**Your instructions**.
This exercise asks for a copy of each line in the records below with the word "domain" in it.

**Extracted entries**.

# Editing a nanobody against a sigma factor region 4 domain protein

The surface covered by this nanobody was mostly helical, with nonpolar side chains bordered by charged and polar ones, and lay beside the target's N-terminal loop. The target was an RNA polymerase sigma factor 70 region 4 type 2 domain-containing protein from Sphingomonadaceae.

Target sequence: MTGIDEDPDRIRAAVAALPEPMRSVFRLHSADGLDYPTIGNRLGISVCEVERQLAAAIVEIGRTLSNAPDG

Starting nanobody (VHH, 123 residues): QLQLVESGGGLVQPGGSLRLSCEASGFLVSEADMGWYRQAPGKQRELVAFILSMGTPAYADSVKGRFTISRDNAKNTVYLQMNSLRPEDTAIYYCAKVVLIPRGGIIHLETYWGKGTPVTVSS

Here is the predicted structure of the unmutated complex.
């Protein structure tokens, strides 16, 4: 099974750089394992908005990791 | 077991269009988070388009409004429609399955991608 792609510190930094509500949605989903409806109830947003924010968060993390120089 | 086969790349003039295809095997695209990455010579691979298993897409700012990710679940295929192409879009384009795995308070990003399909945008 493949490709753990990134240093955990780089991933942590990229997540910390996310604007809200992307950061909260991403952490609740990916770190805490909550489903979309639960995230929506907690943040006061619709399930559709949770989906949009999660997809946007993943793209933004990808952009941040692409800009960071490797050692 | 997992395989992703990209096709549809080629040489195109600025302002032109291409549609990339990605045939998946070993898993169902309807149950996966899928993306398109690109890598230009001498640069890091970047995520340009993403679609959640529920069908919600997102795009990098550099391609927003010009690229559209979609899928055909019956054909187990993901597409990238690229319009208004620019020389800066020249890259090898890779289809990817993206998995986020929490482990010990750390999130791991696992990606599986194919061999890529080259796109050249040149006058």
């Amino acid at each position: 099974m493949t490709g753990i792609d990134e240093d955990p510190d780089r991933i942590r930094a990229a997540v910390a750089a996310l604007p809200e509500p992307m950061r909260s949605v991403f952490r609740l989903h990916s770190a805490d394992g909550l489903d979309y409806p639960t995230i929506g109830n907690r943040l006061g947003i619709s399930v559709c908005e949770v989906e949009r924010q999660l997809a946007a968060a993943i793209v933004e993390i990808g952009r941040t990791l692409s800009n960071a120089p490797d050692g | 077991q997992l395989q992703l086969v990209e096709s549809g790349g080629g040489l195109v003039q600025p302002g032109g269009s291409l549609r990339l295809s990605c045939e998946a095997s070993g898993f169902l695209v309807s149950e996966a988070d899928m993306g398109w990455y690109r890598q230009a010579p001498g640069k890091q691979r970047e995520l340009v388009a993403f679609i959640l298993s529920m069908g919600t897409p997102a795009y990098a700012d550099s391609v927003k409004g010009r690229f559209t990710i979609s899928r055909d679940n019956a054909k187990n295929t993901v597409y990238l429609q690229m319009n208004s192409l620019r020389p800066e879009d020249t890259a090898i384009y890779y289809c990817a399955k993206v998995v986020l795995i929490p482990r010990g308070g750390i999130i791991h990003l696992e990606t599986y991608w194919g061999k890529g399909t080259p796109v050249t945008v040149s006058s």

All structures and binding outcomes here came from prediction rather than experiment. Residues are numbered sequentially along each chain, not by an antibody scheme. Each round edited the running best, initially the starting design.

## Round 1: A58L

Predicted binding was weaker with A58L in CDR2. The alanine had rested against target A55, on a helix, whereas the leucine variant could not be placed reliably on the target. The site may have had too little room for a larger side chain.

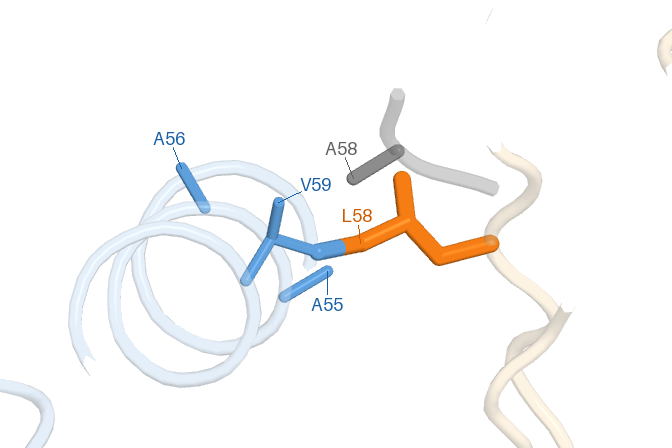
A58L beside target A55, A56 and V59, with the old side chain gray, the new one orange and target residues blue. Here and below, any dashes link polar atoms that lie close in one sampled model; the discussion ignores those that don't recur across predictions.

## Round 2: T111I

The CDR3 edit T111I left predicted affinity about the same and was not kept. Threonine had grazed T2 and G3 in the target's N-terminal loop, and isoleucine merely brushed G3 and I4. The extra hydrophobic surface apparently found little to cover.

**Solution for this problem**.
# Editing a nanobody against a sigma factor region 4 domain protein
The surface covered by this nanobody was mostly helical, with nonpolar side chains bordered by charged and polar ones, and lay beside the target's N-terminal loop. The target was an RNA polymerase sigma factor 70 region 4 type 2 domain-containing protein from Sphingomonadaceae.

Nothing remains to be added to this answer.